> _Assigned task_:
For this exercise, restate word for word only the lines from the one containing "That tryptophan is" through the last line below. Pictures do not get copied.

---------- Task data

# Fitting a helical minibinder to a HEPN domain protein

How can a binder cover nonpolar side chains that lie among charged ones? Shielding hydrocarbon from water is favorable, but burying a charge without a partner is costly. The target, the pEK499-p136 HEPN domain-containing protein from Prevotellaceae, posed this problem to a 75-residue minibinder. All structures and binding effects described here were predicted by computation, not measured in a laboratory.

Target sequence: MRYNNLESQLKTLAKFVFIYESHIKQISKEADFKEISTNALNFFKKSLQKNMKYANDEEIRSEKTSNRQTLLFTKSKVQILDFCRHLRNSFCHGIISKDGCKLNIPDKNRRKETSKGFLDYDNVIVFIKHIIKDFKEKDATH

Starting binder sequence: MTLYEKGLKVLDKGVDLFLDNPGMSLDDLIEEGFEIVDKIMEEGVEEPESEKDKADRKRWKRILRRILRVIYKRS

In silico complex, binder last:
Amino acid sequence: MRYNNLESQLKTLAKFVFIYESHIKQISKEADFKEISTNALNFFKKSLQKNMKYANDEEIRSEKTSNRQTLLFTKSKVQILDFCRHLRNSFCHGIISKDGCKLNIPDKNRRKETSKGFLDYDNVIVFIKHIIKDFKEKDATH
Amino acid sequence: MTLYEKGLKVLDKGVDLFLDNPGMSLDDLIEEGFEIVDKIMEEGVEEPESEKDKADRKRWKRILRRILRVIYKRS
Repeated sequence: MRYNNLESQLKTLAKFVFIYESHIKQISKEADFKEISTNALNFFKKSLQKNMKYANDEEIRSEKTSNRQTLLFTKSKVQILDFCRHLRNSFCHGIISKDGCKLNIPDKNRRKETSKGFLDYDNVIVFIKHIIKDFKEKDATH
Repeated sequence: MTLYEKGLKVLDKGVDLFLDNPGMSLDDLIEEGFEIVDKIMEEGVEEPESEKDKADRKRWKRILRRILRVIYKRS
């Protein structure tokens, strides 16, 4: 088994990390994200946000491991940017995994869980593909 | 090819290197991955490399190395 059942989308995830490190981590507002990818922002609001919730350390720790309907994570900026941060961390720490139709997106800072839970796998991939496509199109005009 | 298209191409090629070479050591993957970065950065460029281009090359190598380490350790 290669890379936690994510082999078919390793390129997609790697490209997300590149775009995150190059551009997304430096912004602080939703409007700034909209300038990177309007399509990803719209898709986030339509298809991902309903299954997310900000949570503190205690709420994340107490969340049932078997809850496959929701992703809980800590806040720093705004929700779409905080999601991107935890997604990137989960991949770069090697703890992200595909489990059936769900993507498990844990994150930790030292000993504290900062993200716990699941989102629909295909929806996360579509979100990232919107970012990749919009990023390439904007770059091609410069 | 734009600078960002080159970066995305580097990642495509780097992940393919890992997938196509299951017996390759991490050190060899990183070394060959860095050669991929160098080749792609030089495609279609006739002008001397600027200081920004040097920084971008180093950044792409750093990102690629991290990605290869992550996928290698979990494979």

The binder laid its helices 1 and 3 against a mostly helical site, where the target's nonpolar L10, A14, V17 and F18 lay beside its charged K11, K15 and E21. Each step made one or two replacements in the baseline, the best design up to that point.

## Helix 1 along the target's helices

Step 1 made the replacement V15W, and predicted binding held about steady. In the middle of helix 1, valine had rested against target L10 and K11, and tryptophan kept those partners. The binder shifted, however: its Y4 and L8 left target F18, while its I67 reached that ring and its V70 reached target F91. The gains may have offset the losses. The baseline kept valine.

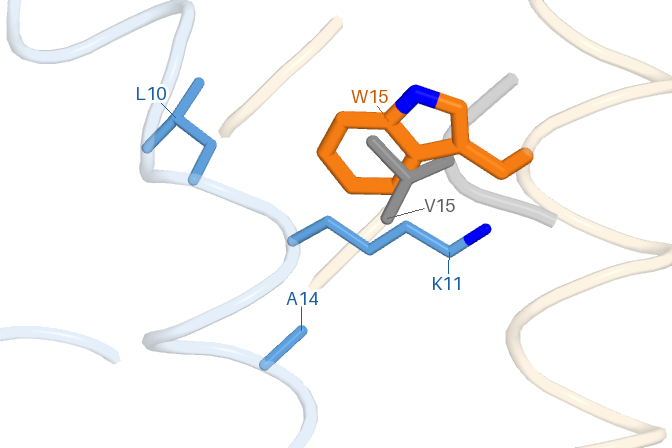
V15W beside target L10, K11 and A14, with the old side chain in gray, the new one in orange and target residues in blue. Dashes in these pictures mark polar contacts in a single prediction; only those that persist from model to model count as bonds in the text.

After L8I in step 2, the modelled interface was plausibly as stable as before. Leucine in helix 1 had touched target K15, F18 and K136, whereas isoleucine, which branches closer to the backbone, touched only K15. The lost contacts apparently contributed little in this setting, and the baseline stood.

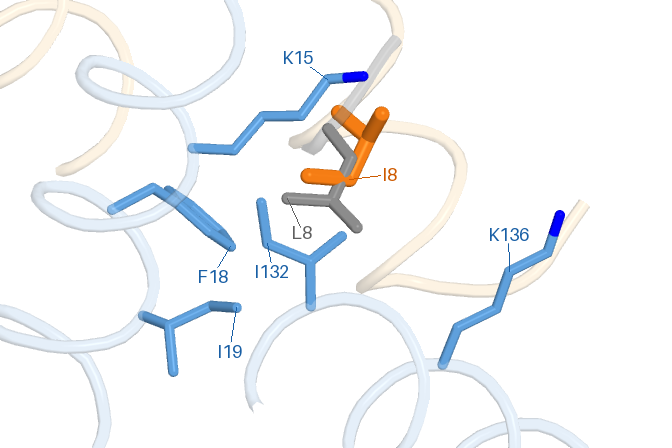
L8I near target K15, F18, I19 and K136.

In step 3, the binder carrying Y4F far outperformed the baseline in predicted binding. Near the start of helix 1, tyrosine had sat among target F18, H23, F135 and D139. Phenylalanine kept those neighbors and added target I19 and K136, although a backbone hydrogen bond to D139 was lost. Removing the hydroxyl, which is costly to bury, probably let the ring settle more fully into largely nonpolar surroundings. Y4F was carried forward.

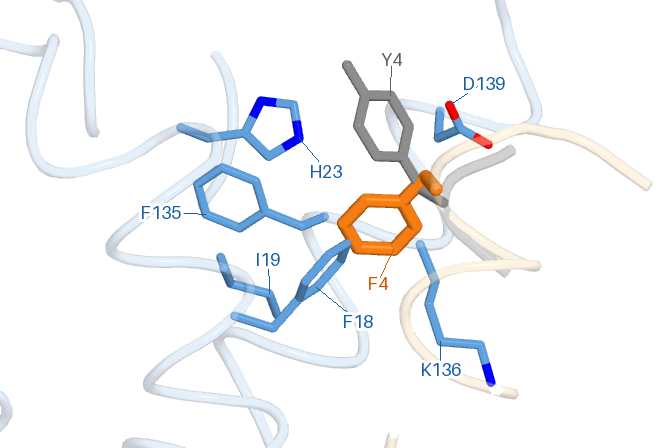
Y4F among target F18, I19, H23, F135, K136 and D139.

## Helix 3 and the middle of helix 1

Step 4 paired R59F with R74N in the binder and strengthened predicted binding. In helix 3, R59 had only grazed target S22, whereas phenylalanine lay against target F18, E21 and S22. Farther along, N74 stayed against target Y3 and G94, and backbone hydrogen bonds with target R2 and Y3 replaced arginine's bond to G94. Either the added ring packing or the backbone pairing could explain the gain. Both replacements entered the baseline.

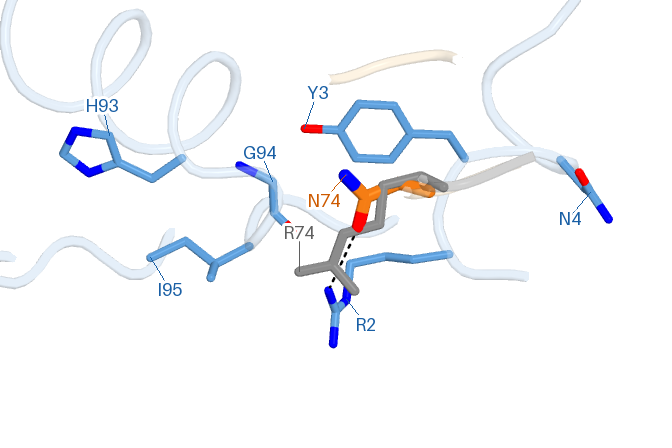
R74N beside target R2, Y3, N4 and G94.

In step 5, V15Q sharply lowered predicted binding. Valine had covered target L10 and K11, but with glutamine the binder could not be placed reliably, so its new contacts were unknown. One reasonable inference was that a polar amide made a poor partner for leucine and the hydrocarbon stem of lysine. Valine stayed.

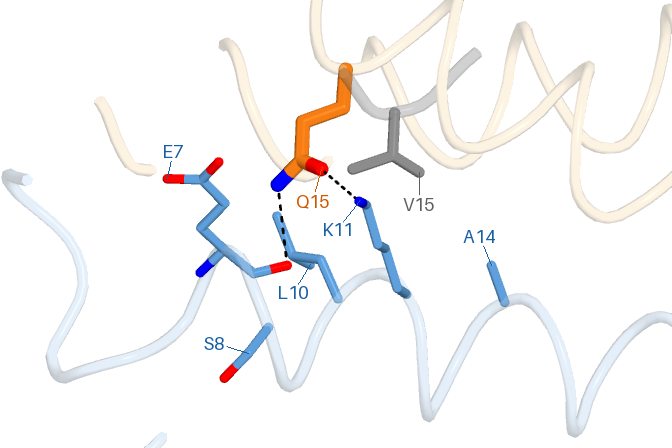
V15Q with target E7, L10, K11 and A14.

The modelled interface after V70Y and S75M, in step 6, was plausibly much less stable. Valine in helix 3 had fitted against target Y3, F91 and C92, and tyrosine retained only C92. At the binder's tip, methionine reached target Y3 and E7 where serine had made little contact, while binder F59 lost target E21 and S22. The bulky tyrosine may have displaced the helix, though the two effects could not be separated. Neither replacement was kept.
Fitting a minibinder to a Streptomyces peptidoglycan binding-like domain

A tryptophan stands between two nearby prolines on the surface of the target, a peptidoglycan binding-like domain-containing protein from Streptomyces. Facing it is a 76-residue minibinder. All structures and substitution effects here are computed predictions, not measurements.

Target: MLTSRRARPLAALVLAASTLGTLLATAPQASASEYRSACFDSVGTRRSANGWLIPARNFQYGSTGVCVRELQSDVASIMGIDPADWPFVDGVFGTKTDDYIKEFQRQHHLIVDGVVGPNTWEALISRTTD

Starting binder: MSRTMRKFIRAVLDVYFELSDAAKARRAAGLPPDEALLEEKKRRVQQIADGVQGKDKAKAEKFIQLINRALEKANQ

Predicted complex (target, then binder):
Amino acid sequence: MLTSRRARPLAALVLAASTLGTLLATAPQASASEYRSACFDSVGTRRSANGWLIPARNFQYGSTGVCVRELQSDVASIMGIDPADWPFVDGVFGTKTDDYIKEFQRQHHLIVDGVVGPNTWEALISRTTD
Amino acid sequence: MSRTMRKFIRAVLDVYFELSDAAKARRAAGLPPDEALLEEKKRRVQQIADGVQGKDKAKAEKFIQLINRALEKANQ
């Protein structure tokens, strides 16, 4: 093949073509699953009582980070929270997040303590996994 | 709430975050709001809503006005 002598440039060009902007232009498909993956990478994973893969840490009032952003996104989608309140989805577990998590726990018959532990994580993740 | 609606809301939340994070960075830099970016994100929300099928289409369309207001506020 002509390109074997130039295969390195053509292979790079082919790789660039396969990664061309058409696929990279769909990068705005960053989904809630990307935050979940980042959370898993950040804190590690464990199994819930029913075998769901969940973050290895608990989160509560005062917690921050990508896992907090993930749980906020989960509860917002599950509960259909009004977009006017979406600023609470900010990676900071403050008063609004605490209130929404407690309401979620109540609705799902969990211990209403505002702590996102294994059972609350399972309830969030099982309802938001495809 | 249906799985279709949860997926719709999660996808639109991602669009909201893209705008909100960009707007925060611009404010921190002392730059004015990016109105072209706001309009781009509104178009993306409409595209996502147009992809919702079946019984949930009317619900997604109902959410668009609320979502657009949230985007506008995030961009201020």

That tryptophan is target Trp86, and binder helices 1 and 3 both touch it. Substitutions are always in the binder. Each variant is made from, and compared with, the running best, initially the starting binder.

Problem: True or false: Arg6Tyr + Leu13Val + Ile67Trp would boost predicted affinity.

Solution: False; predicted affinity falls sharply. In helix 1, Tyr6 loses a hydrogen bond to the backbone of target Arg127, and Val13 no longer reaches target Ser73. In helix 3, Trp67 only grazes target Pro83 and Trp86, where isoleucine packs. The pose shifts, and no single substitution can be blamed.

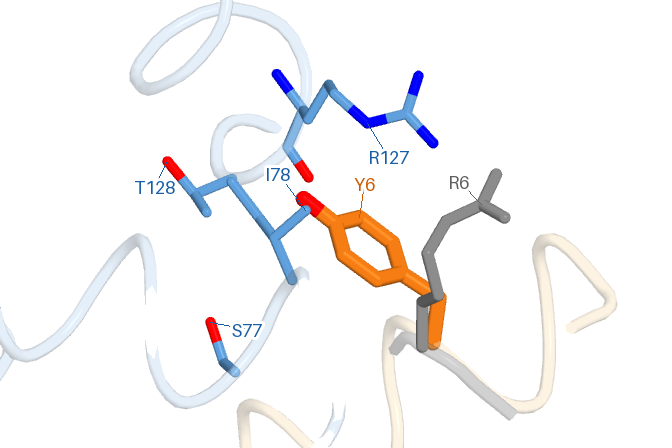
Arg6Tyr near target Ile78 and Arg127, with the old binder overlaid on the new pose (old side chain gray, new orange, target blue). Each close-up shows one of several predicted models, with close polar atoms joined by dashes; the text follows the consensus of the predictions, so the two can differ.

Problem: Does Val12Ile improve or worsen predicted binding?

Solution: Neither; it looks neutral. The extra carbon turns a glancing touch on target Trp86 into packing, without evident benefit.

--------------------

> _Answer box_:
That tryptophan is target Trp86, and binder helices 1 and 3 both touch it. Substitutions are always in the binder. Each variant is made from, and compared with, the running best, initially the starting binder.

Problem: True or false: Arg6Tyr + Leu13Val + Ile67Trp would boost predicted affinity.

Solution: False; predicted affinity falls sharply. In helix 1, Tyr6 loses a hydrogen bond to the backbone of target Arg127, and Val13 no longer reaches target Ser73. In helix 3, Trp67 only grazes target Pro83 and Trp86, where isoleucine packs. The pose shifts, and no single substitution can be blamed.

Arg6Tyr near target Ile78 and Arg127, with the old binder overlaid on the new pose (old side chain gray, new orange, target blue). Each close-up shows one of several predicted models, with close polar atoms joined by dashes; the text follows the consensus of the predictions, so the two can differ.

Problem: Does Val12Ile improve or worsen predicted binding?

Solution: Neither; it looks neutral. The extra carbon turns a glancing touch on target Trp86 into packing, without evident benefit.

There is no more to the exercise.